Using the Java Messaging Service (JMS) interface, you can develop
event consumers that receive event notifications asynchronously from JMS queues
or topics.
An event consumer can be implemented as a standard Java class
or as a Message-Driven Bean (MDB).
By using the JMS interface, you can implement your event consumer using
standard Java tools and programming models, and you can avoid the performance
disadvantages of directly querying the event data store. Instead of interacting
with the Common Event Infrastructure directly, your event consumer subscribes
to JMS destinations (queues and topics) and receives event notifications in
the form of JMS messages.
The Common Event Infrastructure organizes events in event groups, which
are logical collections of events defined in the Common Event Infrastructure
configuration. A particular event consumer typically needs to receive only
events from specific event groups.
The configuration profile for each event group associates that event group
with one or more JMS destinations through which notifications related to that
event group are distributed. The relationships between event groups and JMS
destinations are as follows:
- An event group can be associated with multiple queues.
- An event group can be associated with only one topic. (Multiple event
consumers can subscribe to the same topic, so publishing the same event group
to more than one topic is redundant.)
- A JMS destination (queue or topic) should typically be associated with
only one event group.
To receive messages from an event group, a JMS consumer subscribes to the
appropriate destination. Each time an event matching the associated event
group is created, modified, or deleted, a notification is delivered in the
form of a JMS message containing an event notification. The content of the
notification depends upon its type:
- For a new or modified event, the notification includes the complete event
data, which can be converted into a CommonBaseEvent instance.
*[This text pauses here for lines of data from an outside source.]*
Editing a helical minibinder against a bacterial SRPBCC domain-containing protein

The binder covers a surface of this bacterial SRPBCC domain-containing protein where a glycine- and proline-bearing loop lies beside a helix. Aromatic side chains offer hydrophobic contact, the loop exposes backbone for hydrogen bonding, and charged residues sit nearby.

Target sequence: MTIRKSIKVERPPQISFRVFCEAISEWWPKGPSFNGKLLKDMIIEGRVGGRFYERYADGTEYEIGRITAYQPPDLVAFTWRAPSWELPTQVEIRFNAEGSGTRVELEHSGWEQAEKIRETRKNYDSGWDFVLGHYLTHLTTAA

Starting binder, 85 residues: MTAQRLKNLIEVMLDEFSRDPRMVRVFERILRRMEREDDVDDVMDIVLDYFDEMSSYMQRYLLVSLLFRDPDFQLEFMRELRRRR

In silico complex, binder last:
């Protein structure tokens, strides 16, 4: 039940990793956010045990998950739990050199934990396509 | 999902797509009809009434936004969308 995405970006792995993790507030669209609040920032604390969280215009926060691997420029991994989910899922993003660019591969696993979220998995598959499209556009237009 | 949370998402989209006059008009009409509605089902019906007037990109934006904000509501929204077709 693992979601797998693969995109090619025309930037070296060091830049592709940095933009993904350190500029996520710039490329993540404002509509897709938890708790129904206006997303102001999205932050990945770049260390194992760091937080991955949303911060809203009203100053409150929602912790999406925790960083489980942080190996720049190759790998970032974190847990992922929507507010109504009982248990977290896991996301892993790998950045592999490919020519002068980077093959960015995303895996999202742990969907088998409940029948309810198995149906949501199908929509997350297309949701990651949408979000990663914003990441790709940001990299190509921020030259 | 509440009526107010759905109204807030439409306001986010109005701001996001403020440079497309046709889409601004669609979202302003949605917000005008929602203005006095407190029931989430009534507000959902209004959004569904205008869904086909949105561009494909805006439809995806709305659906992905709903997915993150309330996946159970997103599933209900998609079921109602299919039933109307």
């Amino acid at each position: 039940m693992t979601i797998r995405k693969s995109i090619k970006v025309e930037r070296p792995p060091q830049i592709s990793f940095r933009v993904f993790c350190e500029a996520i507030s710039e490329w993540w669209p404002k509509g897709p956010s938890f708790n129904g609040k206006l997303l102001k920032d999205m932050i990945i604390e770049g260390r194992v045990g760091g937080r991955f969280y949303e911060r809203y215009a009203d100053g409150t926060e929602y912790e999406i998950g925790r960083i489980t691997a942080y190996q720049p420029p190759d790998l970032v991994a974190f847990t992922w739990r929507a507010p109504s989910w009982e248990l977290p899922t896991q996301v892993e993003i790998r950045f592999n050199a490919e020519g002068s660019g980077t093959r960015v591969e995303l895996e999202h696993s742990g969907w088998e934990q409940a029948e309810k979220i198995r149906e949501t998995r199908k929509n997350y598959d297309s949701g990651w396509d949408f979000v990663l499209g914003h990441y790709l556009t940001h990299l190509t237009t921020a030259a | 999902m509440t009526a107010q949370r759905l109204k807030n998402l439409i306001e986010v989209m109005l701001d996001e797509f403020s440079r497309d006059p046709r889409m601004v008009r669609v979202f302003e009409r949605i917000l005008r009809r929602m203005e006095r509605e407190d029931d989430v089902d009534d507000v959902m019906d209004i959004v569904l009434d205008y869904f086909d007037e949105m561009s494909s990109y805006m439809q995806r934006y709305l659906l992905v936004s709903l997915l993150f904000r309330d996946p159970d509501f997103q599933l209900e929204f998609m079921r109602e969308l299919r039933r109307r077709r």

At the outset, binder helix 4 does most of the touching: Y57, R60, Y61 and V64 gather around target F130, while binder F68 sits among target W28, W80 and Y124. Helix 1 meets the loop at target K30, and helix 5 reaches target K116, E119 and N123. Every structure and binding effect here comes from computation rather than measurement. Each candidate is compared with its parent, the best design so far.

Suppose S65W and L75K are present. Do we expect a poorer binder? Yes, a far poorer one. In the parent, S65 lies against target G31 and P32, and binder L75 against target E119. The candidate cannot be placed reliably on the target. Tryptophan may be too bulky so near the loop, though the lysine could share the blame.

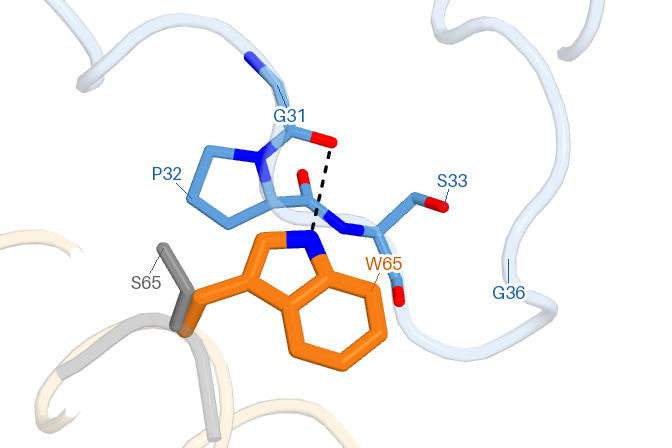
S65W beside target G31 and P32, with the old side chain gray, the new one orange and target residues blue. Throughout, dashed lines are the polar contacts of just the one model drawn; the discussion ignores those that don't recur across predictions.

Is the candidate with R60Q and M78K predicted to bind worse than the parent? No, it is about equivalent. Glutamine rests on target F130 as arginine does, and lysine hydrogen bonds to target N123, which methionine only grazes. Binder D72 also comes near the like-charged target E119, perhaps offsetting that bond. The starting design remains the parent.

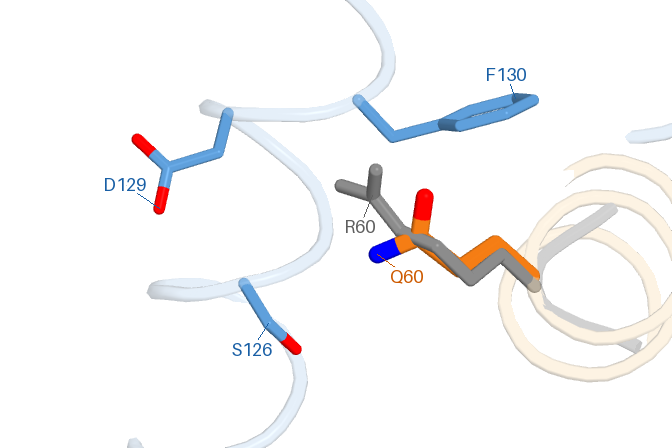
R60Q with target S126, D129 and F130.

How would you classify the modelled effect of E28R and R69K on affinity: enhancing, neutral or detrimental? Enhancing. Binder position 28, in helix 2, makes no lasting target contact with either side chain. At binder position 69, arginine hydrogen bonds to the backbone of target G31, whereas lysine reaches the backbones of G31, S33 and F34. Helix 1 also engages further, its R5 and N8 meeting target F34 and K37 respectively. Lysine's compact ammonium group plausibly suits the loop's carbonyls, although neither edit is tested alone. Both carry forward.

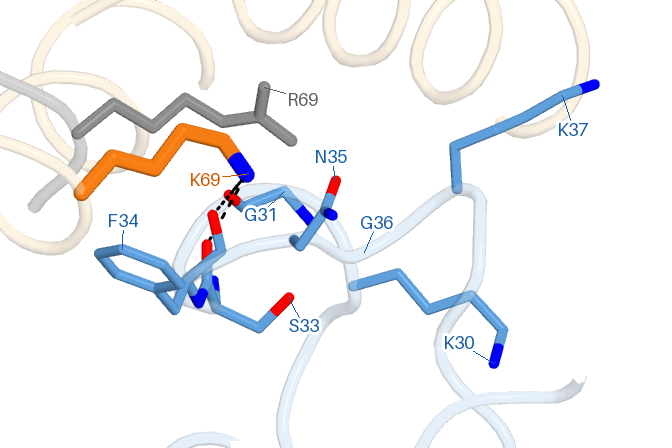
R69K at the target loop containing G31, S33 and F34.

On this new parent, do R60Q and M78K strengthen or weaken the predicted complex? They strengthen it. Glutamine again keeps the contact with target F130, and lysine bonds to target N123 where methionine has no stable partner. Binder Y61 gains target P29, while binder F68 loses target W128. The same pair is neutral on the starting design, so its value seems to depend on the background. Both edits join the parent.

- For a deleted event, the notification includes the global instance identifier
of the event that has been deleted.
In addition to the standard JMS interfaces, a JMS event consumer interacts
with a facility called the Notification Helper. The Notification Helper translates
between Common Event Infrastructure entities (events and event groups) and
equivalent JMS entities (messages and destinations). The Notification Helper
provides the following functions:
- It identifies the JMS topic or queues associated with a specified event
group. Your event consumer can then use the appropriate destination to create
subscriptions.
- It converts event notifications for new and changed events into instances
of CommonBaseEvent.
- It can provide filtering of events at the consumer. Each Notification
Helper can be associated with an event selector specifying which events should
be returned to consumers. When a consumer uses the Notification Helper to
convert an event notification into an event instance, the event instance is
returned only if it matches the specified event selector.
Note: The notification
helper uses the Apache JXPath component to process XPath event selectors.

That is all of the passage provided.